+++ DATASET RECORDS +++

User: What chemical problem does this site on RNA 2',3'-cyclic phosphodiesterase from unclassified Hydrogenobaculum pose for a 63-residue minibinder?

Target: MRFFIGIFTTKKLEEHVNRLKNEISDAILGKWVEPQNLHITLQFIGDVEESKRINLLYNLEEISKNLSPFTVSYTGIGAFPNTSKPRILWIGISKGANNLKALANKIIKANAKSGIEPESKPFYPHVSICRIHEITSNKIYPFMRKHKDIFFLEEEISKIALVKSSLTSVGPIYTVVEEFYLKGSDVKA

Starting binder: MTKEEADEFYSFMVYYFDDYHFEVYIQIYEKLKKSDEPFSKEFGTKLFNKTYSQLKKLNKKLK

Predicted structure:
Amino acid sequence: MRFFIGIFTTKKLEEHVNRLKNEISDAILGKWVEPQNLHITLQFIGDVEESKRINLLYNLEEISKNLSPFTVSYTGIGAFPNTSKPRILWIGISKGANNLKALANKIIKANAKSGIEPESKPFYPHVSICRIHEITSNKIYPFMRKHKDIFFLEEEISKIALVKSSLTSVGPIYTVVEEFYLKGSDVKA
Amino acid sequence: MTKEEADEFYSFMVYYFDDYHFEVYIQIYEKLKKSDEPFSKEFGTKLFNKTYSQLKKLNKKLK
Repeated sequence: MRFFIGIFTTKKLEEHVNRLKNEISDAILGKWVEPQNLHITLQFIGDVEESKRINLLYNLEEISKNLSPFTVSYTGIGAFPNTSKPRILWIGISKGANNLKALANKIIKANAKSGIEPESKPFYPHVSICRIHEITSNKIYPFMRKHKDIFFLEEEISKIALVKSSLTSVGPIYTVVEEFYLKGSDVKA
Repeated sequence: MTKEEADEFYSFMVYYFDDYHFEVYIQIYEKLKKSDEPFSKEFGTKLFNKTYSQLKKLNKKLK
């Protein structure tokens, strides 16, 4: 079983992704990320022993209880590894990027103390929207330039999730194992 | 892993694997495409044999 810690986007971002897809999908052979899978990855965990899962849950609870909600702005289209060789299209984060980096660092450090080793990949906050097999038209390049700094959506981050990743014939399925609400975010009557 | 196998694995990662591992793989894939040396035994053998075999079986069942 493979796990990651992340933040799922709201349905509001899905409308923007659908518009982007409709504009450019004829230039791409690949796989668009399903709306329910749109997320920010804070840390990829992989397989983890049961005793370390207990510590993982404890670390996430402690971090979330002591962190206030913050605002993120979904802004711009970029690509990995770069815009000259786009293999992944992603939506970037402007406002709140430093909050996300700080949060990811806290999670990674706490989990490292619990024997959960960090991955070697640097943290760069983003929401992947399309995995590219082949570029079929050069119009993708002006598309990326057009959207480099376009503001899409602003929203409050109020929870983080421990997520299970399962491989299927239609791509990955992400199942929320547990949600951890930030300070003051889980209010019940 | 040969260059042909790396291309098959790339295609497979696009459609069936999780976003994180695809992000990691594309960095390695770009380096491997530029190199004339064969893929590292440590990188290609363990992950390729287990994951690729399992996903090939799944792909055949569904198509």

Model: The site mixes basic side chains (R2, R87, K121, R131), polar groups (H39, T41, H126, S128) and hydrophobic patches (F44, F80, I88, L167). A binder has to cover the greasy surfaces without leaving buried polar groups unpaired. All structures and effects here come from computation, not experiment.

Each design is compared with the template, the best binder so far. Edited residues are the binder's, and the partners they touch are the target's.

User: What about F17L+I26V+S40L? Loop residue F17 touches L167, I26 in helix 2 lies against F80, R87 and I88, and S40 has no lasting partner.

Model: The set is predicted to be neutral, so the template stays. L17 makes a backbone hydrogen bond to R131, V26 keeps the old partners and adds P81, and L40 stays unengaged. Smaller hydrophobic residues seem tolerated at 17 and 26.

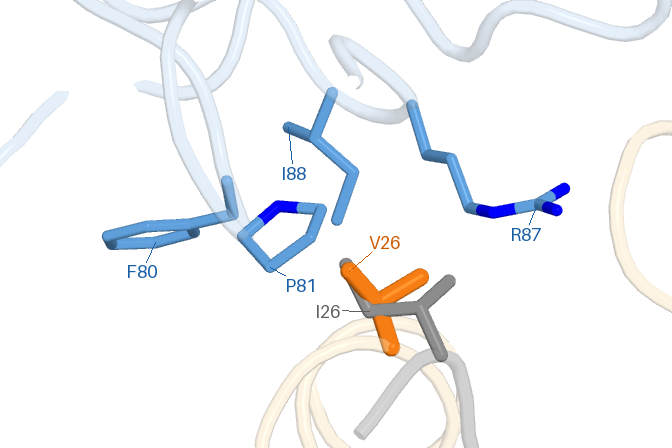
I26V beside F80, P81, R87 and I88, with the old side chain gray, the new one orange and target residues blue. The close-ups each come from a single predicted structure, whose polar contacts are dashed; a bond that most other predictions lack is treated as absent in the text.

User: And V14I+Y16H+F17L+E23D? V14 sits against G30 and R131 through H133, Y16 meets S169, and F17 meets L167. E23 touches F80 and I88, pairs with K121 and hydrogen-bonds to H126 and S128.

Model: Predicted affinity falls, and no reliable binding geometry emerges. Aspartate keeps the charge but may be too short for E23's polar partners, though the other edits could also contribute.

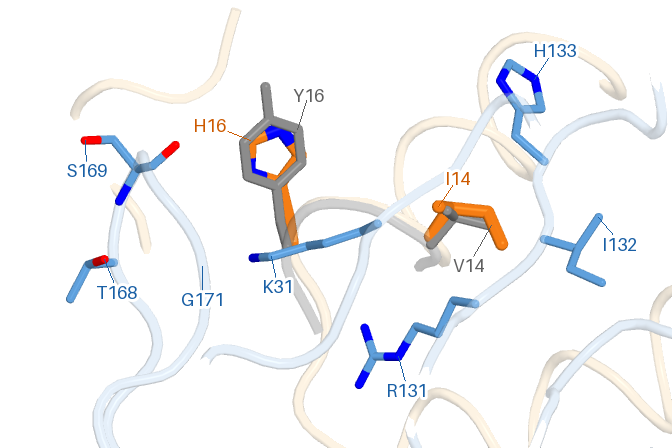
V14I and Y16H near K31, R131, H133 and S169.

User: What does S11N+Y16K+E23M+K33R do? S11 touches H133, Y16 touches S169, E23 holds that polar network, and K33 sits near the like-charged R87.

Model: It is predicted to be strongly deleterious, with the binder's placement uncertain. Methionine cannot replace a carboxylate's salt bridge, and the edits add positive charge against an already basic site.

+++

GOAL OF THE EXERCISE: Retype the entries above exactly, but only from the line containing "I26V beside F80, P81, R87" through the line containing "User: And V14I+Y16H+F17L+E23D?", both included.

SOLUTION:
I26V beside F80, P81, R87 and I88, with the old side chain gray, the new one orange and target residues blue. The close-ups each come from a single predicted structure, whose polar contacts are dashed; a bond that most other predictions lack is treated as absent in the text.

User: And V14I+Y16H+F17L+E23D? V14 sits against G30 and R131 through H133, Y16 meets S169, and F17 meets L167. E23 touches F80 and I88, pairs with K121 and hydrogen-bonds to H126 and S128.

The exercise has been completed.